### WHAT TO DO:
Looking through the data, please report how many lines contain the string "remains", giving nothing but the number.

### RECORDS FOR PROCESSING:
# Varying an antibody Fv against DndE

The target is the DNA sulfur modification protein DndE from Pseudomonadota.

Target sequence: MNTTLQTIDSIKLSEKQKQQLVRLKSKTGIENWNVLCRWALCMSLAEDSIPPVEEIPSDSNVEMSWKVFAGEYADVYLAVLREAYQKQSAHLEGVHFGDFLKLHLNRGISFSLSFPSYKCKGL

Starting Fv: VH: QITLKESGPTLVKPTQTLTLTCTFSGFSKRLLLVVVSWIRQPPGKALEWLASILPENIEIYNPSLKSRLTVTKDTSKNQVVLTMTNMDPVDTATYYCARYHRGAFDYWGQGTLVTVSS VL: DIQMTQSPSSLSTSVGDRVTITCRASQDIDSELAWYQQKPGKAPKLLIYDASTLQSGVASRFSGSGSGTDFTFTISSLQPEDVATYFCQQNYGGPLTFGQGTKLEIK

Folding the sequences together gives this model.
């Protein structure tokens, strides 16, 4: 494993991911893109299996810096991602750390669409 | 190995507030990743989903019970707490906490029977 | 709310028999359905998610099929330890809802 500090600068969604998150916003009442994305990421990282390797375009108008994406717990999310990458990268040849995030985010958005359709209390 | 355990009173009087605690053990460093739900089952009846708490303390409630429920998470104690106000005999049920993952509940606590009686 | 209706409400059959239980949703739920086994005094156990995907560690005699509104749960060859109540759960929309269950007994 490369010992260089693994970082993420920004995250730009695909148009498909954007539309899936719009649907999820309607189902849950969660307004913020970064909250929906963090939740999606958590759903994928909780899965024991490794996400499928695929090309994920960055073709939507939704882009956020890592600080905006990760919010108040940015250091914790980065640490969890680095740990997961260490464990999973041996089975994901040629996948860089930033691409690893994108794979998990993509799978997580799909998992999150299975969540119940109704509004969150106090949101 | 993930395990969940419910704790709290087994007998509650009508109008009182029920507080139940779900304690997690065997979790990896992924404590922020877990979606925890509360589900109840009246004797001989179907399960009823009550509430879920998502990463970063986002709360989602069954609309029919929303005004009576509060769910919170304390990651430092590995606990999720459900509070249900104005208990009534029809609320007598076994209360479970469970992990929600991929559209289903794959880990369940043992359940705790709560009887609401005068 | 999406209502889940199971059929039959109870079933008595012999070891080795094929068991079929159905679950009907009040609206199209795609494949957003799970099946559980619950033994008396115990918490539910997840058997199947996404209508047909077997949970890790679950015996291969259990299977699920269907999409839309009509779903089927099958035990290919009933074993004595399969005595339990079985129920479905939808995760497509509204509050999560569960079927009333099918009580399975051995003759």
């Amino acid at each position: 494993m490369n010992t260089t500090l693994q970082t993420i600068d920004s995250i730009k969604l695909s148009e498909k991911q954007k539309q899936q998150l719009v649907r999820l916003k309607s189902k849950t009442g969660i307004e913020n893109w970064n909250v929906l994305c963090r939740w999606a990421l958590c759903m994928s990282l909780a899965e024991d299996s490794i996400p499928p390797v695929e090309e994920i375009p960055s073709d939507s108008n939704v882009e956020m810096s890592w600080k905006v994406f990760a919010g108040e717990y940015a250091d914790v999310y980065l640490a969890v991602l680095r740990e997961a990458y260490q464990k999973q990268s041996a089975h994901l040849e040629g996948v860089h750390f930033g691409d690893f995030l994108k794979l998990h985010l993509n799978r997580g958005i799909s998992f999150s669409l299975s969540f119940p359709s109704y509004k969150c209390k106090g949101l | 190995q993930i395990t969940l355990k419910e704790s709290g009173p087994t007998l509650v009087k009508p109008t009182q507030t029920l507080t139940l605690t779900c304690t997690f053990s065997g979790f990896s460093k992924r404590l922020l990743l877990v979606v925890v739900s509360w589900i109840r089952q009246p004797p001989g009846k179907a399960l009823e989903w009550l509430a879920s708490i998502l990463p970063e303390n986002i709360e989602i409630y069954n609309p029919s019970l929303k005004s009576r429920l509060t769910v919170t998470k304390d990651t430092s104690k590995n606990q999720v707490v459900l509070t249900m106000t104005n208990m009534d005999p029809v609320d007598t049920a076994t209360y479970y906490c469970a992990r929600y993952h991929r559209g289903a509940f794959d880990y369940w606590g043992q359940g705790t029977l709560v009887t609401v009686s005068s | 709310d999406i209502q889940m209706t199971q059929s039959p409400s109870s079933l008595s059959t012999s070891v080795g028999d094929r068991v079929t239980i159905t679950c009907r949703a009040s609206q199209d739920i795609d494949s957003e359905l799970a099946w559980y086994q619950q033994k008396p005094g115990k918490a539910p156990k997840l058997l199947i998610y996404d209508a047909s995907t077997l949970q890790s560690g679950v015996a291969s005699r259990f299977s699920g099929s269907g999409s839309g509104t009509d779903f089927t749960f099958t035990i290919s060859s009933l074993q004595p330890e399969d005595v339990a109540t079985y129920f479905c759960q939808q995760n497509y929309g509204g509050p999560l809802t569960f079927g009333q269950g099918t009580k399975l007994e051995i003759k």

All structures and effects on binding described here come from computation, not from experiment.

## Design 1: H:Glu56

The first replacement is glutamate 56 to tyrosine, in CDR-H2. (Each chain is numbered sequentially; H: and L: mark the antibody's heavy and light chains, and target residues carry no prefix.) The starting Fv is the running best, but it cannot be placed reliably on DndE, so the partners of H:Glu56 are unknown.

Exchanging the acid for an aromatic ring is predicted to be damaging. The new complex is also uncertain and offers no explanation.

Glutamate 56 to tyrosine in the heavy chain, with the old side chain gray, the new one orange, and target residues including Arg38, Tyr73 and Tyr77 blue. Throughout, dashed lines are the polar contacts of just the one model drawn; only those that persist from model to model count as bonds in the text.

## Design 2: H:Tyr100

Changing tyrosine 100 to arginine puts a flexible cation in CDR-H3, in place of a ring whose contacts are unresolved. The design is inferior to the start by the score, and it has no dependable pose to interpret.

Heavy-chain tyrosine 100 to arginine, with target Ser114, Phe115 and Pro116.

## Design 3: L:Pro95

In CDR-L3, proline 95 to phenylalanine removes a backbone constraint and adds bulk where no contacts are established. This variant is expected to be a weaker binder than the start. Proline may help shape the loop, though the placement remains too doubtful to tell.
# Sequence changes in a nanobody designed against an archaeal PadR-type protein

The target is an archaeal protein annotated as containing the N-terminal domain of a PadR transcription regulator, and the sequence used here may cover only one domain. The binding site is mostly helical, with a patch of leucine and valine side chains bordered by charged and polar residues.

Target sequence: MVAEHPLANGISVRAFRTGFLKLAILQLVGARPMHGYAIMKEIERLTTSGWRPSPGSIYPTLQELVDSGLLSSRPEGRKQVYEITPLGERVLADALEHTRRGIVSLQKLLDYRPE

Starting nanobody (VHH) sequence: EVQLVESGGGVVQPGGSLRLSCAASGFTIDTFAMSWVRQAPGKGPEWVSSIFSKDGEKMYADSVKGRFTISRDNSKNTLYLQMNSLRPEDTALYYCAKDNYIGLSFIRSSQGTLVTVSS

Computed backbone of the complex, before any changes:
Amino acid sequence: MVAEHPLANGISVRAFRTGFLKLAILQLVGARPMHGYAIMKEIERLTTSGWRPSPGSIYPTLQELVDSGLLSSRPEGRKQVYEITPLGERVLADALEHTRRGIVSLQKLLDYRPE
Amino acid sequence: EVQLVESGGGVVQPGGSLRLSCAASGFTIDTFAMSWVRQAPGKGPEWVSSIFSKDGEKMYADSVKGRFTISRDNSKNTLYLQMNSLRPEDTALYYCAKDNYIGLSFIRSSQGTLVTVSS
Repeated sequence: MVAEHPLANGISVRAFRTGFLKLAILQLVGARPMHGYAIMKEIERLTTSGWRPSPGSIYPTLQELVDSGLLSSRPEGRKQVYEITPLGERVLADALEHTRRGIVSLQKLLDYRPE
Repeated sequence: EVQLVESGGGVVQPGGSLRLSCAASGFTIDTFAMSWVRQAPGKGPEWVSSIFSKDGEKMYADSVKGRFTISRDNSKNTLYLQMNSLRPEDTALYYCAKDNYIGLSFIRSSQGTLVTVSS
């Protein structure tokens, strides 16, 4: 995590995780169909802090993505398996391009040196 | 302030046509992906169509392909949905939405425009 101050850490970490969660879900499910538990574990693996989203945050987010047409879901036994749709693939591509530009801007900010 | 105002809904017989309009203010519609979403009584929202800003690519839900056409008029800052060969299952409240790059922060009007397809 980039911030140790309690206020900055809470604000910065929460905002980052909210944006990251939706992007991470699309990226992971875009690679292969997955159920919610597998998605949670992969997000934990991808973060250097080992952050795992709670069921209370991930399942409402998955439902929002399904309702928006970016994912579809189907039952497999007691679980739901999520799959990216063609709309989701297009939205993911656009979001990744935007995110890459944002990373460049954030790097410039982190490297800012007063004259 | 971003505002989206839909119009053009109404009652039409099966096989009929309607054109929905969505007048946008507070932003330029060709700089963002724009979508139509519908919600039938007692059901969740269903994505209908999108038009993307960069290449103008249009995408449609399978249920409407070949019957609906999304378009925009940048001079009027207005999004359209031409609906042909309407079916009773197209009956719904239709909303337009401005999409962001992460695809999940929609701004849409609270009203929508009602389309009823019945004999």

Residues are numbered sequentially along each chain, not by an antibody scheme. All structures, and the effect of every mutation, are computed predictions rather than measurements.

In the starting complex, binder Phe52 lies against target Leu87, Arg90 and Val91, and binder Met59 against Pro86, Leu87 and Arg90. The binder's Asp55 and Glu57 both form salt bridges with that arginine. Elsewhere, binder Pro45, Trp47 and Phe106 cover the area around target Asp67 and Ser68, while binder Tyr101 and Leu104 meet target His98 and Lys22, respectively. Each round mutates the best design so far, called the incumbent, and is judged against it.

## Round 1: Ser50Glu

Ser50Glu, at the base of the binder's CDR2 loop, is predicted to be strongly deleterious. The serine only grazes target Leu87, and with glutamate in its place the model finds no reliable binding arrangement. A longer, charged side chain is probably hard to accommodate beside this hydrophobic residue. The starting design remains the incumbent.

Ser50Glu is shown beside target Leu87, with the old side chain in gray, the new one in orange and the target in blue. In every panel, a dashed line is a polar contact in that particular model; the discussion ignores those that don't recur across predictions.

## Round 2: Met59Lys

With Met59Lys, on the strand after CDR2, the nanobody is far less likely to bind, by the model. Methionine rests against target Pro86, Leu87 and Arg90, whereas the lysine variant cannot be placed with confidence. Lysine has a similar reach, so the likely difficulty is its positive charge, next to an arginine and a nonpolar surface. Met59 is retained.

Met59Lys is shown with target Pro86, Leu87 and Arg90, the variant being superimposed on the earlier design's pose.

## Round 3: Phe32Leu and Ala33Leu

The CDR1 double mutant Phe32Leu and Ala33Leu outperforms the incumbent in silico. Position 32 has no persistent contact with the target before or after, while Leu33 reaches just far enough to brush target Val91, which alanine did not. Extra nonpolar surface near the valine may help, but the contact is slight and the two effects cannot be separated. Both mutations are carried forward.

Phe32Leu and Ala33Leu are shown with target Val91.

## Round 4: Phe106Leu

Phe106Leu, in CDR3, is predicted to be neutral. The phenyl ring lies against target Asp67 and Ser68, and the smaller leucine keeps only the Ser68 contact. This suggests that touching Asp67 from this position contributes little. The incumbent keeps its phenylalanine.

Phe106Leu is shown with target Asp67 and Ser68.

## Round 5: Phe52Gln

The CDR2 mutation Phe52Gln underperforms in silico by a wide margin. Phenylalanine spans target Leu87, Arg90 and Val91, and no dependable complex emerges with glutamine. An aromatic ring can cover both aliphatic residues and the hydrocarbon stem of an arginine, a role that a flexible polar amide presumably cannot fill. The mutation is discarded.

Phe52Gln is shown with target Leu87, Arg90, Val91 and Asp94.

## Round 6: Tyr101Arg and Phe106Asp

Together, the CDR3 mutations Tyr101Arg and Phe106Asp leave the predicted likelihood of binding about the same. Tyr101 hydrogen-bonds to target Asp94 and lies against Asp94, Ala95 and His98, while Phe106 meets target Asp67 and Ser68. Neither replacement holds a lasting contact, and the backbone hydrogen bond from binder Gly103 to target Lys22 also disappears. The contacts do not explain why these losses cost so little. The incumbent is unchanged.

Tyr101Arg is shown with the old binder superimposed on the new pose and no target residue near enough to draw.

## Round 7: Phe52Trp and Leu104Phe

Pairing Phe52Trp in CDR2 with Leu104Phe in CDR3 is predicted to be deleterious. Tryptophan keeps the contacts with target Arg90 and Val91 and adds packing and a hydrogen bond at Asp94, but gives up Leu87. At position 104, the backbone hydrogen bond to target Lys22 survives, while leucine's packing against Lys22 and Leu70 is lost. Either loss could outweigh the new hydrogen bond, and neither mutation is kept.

### SOLUTION FOR THIS TASK:
2